Please print the entries below exactly, from the line with "# Mutating a" through the line with "Predicted complex (target, then", including both of those lines and leaving out all others.

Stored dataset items
Start of Block
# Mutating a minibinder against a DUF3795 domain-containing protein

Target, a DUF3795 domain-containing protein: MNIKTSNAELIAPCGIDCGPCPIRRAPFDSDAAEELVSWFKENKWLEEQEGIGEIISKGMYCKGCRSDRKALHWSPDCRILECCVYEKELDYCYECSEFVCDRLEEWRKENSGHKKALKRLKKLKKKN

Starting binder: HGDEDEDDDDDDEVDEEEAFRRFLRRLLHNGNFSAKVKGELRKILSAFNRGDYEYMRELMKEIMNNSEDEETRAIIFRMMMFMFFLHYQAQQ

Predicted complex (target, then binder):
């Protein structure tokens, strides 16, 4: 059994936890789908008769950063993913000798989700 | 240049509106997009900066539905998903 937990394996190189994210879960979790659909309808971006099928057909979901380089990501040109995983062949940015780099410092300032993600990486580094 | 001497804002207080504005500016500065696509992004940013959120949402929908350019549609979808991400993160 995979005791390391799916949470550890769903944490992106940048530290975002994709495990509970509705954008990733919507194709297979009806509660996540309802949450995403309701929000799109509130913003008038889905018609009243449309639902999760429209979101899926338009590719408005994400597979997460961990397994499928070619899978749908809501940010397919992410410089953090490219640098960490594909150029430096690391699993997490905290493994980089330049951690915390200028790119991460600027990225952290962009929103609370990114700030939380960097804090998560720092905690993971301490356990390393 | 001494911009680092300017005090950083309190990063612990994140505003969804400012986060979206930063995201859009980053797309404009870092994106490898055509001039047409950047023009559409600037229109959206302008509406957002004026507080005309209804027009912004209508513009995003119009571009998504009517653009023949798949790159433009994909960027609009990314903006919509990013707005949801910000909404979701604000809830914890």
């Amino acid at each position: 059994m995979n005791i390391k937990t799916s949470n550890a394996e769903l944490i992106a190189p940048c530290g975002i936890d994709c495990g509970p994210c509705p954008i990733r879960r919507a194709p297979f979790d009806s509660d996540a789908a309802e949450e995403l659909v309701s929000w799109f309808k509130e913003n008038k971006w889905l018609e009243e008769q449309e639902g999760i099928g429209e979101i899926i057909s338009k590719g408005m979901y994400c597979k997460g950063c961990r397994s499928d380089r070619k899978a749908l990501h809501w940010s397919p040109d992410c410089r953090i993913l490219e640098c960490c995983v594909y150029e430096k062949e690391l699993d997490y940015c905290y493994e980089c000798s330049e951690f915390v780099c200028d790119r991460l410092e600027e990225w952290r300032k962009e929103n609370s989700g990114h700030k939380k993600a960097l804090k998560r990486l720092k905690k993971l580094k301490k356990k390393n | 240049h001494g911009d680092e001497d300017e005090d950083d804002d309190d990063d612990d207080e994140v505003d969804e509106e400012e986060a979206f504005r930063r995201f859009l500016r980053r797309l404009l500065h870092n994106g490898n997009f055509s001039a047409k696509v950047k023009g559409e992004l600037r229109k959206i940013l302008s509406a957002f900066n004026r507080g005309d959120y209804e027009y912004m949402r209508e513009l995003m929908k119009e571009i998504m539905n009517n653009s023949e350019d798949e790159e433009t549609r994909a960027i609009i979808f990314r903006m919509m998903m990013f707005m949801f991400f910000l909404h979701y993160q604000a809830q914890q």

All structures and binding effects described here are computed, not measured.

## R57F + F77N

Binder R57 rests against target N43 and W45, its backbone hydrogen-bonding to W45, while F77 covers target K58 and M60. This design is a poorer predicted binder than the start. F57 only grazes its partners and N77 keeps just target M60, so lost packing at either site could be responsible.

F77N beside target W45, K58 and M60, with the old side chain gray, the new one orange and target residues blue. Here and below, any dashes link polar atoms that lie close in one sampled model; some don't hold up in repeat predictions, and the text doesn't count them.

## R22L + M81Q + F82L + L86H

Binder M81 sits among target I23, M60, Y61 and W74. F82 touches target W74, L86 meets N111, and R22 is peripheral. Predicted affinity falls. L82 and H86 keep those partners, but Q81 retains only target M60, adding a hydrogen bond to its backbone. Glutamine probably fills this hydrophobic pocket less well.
End of Block
Start of Block
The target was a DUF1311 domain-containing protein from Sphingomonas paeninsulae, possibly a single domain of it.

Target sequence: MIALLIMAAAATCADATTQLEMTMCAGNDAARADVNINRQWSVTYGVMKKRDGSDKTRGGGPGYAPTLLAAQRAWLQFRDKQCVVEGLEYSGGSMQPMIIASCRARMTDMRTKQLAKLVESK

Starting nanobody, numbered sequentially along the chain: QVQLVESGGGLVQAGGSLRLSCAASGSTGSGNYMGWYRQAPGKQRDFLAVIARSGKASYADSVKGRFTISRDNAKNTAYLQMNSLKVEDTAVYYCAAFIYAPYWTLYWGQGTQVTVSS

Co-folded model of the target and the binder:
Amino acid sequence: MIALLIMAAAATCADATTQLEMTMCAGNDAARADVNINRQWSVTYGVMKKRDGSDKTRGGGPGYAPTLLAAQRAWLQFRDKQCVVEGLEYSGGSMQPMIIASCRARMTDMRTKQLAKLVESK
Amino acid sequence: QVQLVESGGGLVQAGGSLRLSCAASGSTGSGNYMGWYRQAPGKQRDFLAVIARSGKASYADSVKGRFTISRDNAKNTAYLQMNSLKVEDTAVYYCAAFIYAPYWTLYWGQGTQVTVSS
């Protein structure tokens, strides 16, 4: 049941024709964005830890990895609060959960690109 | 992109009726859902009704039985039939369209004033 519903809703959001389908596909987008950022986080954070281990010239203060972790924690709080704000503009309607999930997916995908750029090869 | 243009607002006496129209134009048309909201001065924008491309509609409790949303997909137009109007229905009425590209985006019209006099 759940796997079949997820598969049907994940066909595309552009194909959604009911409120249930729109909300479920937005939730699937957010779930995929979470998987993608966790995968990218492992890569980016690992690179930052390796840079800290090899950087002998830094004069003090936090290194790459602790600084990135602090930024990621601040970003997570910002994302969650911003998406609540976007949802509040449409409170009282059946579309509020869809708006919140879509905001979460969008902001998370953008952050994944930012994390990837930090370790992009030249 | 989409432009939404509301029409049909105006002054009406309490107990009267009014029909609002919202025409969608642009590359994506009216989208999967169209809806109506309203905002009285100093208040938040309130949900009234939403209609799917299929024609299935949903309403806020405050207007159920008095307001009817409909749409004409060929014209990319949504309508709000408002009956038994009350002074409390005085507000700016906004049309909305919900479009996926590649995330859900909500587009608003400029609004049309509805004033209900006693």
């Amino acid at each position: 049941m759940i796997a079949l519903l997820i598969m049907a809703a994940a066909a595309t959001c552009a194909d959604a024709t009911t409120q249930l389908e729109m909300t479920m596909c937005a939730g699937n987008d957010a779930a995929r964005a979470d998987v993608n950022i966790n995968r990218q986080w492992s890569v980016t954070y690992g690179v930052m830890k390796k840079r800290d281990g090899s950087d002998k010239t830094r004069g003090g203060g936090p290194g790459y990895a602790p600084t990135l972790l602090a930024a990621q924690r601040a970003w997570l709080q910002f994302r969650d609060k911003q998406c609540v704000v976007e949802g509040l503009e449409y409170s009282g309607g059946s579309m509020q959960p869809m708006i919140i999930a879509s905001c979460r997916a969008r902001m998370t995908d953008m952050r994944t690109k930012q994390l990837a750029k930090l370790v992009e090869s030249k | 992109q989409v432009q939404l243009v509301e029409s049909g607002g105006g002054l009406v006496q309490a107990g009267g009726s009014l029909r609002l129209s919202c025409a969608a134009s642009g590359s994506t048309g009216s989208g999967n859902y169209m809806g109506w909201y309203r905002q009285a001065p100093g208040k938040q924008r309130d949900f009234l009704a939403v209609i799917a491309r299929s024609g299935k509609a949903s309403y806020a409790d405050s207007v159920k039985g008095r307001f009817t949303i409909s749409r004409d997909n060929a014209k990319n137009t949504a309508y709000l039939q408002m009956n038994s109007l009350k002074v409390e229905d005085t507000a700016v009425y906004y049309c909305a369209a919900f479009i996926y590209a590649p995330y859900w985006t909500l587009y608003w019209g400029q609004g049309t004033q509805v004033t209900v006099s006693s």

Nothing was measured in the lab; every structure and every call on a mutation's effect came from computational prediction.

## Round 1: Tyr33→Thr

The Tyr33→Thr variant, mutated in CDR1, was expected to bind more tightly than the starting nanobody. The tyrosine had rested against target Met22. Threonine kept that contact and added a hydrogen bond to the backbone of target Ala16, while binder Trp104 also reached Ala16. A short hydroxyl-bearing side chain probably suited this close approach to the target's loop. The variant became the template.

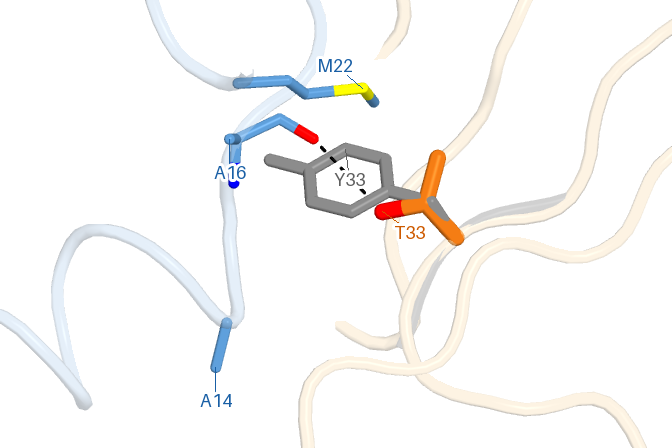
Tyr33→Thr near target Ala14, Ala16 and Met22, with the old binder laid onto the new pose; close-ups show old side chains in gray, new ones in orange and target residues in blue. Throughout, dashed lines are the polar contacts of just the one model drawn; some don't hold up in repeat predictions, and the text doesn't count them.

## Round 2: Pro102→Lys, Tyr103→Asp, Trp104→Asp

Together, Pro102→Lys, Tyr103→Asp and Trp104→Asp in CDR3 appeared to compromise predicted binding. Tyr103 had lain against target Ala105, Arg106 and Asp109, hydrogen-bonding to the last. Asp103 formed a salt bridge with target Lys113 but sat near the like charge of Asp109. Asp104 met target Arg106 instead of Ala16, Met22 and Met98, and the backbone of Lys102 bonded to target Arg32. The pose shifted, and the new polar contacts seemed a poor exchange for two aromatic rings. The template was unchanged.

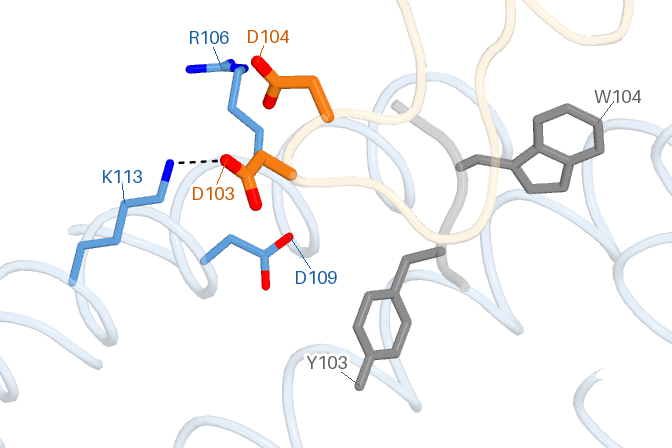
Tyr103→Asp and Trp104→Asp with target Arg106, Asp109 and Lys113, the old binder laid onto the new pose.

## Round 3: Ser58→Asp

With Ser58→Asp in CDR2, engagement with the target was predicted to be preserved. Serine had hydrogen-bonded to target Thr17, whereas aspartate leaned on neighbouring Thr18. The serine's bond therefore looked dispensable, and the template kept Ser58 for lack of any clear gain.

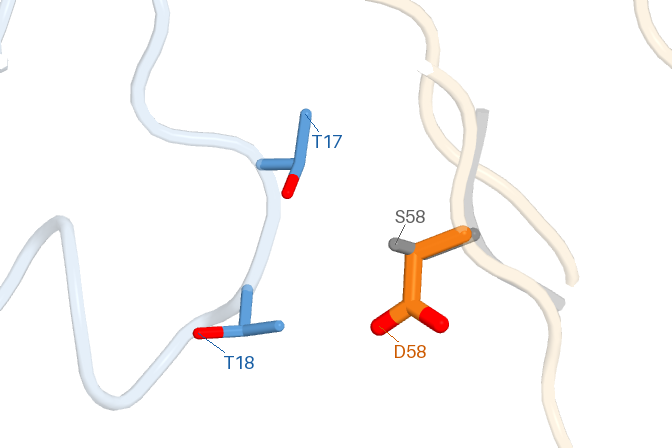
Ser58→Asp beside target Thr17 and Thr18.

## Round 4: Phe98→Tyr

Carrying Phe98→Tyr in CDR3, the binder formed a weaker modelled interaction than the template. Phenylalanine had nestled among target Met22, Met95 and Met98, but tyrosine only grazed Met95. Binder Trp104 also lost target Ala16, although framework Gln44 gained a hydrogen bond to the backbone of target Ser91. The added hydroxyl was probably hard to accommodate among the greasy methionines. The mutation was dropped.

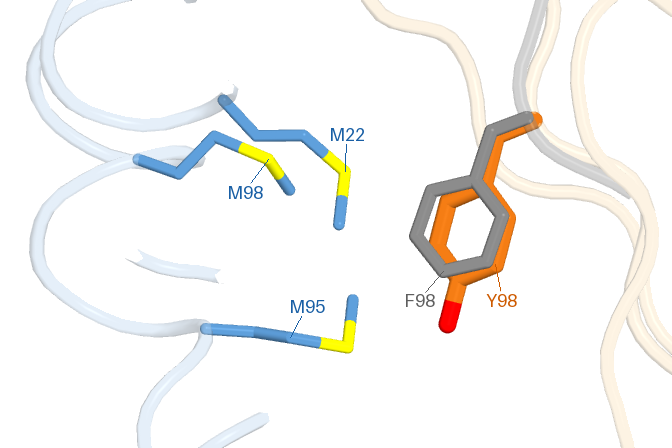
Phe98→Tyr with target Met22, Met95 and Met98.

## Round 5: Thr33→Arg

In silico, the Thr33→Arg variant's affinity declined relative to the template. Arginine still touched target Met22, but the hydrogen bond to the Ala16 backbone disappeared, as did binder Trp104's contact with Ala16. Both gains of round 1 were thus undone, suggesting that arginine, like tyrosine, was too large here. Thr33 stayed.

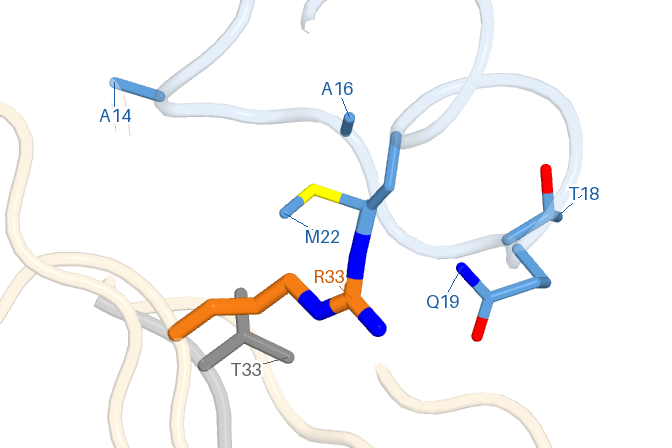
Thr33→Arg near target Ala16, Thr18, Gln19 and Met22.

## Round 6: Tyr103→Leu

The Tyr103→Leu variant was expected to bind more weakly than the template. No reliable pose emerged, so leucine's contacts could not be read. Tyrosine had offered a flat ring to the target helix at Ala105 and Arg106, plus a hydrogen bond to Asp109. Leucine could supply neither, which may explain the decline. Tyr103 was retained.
End of Block
== ANSWER FOR THE TASK ==
# Mutating a minibinder against a DUF3795 domain-containing protein

Target, a DUF3795 domain-containing protein: MNIKTSNAELIAPCGIDCGPCPIRRAPFDSDAAEELVSWFKENKWLEEQEGIGEIISKGMYCKGCRSDRKALHWSPDCRILECCVYEKELDYCYECSEFVCDRLEEWRKENSGHKKALKRLKKLKKKN

Starting binder: HGDEDEDDDDDDEVDEEEAFRRFLRRLLHNGNFSAKVKGELRKILSAFNRGDYEYMRELMKEIMNNSEDEETRAIIFRMMMFMFFLHYQAQQ

Predicted complex (target, then binder):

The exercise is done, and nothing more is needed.